Fleming documents his thesis with examples taken mostly from around the English-speaking world. They include Dawn Amos, a 67-year old woman with chronic lung disease who was certified to return to work by the UK Department of Work and Pensions, only to receive that notification on the very day she died in the hospital from complications of her condition. Others include the rash of suicides that have occurred in the face of mounting debt. On a less fatal level is the plight of those members of the precariat who have been casualized, rendered redundant, and otherwise dispossessed from the means of making a decent living, much less securing a future. Through it all, homo economicus has roamed unchecked as a kind of undead, relentlessly devouring those who are least able to resist.
If the situation for the average worker is dire, the impact on the environment is of even greater concern. The environmental degradations visited upon the planet under capitalism are well documented and don’t need to be recounted here. Nature is retaliating against this threat by shutting down biodiversity, increasing climatic instability, and generally rendering the habitat ultimately uninhabitable.
Against the prospects of mass extinction, the left, in Fleming’s eyes, has offered some solutions that may be at least ineffective if not counter-productive. One of these is accelerationism, in particular as articulated by Steven Shaviro in his book No Speed Limit. Accelerationism of the left variety proposes to push the contradictions of capitalism to the point where they completely break down, thereby opening up a horizon of new possibilities. The problem with that idea, according to Fleming, is two-fold. First, history has shown that oppression can reach epic proportions without sparking violent revolt. (Indeed, the Frankfurt School of critical theory took up as one of its core agenda items the task of explaining why the revolution never took place in the advanced economies of the West even in the darkest days of the Great Depression.) Second, pushing the capitalist mode of production to its breaking point may well unleash an eco-apocalypse from which there would be no one left to fashion a brave new post-capitalist world.

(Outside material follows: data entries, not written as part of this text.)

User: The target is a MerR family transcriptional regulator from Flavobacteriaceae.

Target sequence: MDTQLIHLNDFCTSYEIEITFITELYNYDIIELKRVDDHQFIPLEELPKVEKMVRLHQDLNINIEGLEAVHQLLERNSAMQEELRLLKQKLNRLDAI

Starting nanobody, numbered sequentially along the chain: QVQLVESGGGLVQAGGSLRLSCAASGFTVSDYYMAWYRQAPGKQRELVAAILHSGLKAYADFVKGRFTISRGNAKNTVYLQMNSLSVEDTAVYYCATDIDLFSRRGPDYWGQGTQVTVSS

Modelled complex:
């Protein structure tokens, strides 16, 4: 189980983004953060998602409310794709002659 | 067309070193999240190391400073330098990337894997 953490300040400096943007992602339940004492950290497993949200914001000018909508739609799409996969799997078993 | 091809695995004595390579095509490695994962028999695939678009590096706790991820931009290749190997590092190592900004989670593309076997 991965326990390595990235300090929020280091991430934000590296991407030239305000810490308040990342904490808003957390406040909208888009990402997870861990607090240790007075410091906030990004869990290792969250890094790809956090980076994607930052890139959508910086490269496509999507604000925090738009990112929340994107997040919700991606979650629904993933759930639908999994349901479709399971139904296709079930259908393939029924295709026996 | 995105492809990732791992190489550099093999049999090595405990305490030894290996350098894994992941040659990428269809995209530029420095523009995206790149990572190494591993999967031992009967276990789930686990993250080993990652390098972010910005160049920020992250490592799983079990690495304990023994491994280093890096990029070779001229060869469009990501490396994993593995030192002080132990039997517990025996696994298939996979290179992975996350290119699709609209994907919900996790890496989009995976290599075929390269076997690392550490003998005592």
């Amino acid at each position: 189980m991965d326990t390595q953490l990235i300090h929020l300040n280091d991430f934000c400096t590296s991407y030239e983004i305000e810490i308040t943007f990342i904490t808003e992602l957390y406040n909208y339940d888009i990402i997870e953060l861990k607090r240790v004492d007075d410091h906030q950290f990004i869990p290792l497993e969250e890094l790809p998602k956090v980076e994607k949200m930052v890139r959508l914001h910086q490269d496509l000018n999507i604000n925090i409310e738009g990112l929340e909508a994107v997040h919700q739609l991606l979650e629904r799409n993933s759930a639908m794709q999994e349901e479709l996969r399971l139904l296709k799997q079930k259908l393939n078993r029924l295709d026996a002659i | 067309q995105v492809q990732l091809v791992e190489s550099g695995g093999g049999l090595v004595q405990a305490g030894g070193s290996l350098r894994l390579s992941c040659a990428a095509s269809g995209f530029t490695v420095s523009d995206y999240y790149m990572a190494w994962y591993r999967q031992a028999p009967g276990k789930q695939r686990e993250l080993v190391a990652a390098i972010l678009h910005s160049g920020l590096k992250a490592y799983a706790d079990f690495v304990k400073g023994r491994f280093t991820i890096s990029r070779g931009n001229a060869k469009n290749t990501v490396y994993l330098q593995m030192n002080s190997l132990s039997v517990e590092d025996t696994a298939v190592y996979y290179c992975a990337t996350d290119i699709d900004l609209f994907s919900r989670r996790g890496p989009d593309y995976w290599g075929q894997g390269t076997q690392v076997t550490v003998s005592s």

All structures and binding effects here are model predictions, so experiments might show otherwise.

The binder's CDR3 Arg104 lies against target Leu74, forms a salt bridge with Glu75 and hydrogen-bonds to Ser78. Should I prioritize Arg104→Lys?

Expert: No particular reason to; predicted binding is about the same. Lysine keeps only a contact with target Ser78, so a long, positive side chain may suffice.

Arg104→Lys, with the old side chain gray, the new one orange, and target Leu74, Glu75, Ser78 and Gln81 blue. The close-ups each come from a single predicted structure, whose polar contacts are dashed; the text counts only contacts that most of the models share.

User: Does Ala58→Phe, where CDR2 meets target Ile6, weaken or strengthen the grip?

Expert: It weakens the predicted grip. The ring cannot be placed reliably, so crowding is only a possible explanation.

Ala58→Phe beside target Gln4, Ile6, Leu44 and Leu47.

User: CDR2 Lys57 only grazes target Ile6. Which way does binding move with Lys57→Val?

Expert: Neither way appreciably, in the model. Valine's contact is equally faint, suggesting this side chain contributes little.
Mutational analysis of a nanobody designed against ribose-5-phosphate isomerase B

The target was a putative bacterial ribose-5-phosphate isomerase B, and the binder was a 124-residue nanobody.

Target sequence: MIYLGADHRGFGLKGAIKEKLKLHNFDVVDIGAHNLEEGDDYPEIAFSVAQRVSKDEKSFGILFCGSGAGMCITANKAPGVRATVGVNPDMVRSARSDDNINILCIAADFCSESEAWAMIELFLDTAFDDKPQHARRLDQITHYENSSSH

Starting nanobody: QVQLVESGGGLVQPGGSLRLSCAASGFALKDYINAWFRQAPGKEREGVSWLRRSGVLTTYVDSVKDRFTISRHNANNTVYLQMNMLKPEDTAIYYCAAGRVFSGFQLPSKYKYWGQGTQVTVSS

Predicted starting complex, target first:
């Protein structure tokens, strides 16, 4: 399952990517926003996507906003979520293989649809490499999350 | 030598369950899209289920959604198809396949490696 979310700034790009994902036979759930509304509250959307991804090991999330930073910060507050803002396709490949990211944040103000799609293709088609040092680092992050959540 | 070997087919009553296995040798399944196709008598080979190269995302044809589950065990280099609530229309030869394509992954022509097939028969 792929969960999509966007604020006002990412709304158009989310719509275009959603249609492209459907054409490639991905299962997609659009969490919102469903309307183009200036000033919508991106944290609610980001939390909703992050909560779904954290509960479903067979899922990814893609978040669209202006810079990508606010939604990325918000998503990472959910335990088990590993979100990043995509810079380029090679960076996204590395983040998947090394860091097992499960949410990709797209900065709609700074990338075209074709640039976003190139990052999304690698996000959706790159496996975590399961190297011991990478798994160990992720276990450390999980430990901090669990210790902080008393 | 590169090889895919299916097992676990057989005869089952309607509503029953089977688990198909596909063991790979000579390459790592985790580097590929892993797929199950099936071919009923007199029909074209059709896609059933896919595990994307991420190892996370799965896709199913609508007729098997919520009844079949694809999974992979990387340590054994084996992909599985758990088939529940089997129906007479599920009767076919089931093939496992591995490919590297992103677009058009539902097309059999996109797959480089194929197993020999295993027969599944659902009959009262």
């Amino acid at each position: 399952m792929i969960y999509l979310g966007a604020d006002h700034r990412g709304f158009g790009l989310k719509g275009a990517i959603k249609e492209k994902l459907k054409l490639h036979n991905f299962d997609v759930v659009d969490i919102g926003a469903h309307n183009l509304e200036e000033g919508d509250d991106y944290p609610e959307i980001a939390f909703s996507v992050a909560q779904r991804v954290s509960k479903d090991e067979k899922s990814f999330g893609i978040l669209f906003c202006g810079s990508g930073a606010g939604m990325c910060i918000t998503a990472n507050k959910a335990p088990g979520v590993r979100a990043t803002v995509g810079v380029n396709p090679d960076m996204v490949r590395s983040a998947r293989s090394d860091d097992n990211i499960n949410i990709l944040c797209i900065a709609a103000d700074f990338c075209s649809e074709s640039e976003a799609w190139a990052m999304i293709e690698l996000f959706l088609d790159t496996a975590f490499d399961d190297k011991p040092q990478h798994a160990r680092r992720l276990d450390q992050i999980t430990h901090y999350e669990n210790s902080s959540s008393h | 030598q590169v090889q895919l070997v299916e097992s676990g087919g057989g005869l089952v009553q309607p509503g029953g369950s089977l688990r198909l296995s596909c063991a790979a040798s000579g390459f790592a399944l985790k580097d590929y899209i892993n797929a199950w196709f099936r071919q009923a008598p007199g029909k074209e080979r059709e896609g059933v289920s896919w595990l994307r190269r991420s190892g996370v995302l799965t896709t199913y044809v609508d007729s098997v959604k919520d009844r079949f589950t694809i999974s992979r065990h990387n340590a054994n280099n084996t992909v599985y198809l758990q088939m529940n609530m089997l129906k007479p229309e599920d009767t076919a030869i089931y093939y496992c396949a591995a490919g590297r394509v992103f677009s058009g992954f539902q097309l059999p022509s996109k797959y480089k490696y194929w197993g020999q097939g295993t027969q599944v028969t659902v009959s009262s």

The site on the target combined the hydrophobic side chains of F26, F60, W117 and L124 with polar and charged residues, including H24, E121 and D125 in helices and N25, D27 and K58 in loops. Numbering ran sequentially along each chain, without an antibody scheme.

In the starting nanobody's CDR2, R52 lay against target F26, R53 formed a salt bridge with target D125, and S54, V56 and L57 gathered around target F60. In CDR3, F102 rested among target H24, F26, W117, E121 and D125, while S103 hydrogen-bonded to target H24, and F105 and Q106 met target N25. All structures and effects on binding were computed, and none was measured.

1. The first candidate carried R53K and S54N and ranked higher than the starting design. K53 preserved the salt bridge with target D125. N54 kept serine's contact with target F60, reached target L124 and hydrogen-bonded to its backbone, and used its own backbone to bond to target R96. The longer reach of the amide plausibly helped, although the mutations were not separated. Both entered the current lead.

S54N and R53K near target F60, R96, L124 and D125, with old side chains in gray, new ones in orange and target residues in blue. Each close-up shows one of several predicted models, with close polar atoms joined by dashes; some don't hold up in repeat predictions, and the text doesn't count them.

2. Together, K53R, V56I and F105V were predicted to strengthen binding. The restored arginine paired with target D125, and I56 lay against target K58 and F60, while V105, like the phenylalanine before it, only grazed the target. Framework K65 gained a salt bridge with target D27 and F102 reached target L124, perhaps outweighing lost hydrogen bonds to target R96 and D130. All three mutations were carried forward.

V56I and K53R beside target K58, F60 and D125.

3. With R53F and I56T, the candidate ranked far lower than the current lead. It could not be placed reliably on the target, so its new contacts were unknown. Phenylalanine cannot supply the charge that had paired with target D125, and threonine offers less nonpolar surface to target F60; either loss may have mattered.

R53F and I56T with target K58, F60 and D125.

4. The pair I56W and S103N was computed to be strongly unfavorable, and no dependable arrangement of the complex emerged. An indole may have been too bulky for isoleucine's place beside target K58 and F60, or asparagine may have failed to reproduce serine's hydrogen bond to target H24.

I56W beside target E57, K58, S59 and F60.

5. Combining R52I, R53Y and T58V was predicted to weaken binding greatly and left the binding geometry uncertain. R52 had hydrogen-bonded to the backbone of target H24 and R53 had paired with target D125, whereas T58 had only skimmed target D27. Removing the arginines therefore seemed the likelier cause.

Another apparently limited option is the politics of exodus, where the objective is not to exacerbate the contradictions of capitalism, but instead to collectively withdraw from them into networks of self-reliance and communal interdependence. (A model of this notion at the grassroots level can be found in Grace Lee Boggs’s book The Next American Revolution: Sustainable Activism in the Twenty-First Century.) While the outlines of how this might work can be discerned in some of the practices of the DIY movement, capitalism has proven time and again quite adept at capturing value in even these diffuse precincts, most recently through regimes of governmentality and biopower.
In lieu of these alternatives, the question becomes, to coin a phrase, “So then what is to be done?” The first step, according to Fleming, is to demonstrate the irrationality of so-called rational choice and its underlying free-market fundamentalism, which as evidence of the last few decades has shown does not lead to greater productivity and growth but only serves to redistribute economic gains upward. Second, the state must perforce be reinvigorated in order to restore a more just balance in the relationship between capital and labor and promote a revitalization of what constitutes the public good. While much has been done in terms of exposing the former, the latter, unhappily, appears to be receding farther and farther from view.